(Beginning of Dataset excerpts)

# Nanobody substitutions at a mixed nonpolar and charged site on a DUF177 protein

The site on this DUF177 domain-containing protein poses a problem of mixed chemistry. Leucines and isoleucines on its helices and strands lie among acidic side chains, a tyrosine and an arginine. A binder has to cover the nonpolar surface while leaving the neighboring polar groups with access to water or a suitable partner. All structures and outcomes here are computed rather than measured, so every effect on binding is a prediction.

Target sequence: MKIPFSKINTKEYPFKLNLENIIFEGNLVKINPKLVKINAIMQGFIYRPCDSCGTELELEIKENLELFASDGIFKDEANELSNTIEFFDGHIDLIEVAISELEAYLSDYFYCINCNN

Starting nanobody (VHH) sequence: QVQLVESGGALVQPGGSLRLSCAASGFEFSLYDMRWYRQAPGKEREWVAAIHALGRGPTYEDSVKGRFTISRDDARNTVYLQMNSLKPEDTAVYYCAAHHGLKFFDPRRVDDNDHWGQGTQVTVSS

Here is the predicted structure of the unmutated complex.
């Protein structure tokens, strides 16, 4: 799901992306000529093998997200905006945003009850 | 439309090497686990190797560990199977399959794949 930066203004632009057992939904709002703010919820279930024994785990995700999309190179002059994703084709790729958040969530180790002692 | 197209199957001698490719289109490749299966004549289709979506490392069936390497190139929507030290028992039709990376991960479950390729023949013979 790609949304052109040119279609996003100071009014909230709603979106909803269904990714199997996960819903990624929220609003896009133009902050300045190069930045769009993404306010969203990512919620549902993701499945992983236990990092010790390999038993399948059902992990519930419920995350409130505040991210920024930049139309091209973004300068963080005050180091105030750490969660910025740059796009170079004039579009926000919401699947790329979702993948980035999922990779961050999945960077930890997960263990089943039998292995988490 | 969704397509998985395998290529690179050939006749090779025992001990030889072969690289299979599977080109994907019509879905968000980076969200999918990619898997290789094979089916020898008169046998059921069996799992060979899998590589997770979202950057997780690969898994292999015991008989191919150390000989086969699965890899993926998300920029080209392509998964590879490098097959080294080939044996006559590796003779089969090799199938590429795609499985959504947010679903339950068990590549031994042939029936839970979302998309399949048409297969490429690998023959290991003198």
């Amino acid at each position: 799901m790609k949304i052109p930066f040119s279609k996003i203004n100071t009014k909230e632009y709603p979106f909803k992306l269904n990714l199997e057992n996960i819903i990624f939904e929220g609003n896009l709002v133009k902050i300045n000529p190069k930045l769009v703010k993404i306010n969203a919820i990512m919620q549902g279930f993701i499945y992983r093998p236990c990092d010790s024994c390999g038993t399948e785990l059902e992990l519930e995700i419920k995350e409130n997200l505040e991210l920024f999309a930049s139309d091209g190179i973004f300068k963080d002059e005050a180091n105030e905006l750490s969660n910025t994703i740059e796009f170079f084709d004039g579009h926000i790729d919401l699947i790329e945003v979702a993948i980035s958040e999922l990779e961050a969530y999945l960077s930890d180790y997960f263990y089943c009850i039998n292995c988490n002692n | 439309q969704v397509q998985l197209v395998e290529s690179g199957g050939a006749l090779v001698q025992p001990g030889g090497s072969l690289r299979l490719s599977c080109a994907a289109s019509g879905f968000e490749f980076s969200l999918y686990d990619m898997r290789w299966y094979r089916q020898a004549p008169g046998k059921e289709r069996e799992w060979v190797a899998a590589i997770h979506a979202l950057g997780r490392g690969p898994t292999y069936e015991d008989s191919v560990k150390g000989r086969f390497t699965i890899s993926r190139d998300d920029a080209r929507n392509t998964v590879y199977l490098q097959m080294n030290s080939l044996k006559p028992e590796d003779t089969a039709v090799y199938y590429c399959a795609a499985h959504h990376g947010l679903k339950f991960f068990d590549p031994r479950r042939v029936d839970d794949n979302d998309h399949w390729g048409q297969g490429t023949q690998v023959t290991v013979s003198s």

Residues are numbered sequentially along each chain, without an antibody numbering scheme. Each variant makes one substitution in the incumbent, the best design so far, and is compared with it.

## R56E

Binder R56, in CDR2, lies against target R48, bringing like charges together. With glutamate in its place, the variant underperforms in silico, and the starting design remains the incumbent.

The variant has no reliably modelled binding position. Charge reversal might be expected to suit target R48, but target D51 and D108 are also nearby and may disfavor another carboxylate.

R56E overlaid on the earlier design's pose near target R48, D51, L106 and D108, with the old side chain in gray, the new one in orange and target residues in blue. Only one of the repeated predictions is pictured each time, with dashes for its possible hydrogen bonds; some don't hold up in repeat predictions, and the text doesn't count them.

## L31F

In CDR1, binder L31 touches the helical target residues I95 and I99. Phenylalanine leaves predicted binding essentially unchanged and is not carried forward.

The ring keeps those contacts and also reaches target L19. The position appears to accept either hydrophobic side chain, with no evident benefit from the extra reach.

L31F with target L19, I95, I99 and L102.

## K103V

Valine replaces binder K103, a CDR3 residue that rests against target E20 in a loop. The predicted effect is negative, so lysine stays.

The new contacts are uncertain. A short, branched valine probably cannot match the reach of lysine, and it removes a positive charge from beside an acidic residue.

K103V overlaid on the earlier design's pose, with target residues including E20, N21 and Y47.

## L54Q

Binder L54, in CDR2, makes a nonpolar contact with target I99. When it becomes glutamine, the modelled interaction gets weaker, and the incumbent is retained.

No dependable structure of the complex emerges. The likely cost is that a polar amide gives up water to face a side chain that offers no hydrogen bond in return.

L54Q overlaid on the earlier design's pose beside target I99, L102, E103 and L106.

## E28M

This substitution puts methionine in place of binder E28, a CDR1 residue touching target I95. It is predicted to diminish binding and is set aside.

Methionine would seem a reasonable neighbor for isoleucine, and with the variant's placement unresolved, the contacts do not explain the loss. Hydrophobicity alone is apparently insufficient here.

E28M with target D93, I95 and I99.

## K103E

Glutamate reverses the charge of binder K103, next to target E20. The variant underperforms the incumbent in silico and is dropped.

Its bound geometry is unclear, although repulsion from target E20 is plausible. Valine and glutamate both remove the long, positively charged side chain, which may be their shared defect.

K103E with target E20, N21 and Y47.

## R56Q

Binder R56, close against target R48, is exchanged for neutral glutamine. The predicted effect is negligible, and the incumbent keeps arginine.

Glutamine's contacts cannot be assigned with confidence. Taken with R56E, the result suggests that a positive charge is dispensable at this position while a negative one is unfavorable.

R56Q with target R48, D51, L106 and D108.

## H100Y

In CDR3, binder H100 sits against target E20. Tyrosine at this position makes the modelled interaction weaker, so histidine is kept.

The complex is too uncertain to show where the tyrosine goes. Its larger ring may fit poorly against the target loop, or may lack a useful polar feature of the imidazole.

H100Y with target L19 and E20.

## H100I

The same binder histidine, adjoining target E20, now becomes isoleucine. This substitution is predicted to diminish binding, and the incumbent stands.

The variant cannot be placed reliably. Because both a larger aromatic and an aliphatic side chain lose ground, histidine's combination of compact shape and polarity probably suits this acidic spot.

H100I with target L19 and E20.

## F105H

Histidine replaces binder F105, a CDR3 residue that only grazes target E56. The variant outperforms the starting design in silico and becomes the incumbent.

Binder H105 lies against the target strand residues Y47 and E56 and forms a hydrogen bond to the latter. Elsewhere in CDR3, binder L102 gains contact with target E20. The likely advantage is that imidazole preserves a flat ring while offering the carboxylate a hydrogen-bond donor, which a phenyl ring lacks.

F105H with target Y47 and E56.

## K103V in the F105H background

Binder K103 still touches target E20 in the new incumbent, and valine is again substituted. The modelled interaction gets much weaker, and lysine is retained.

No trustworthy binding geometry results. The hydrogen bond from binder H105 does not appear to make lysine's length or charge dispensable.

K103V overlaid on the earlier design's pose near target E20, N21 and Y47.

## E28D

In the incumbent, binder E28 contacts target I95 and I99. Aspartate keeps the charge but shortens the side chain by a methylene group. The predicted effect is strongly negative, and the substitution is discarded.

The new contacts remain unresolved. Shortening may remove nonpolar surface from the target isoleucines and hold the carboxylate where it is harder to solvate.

(End of Dataset excerpts)

When you reach the line with "Residues are numbered" in the records above, start writing out lines exactly, and stop once the line with "The variant has" has been written; include nothing else.

▸ **Result of the exercise**
Residues are numbered sequentially along each chain, without an antibody numbering scheme. Each variant makes one substitution in the incumbent, the best design so far, and is compared with it.

## R56E

Binder R56, in CDR2, lies against target R48, bringing like charges together. With glutamate in its place, the variant underperforms in silico, and the starting design remains the incumbent.

The variant has no reliably modelled binding position. Charge reversal might be expected to suit target R48, but target D51 and D108 are also nearby and may disfavor another carboxylate.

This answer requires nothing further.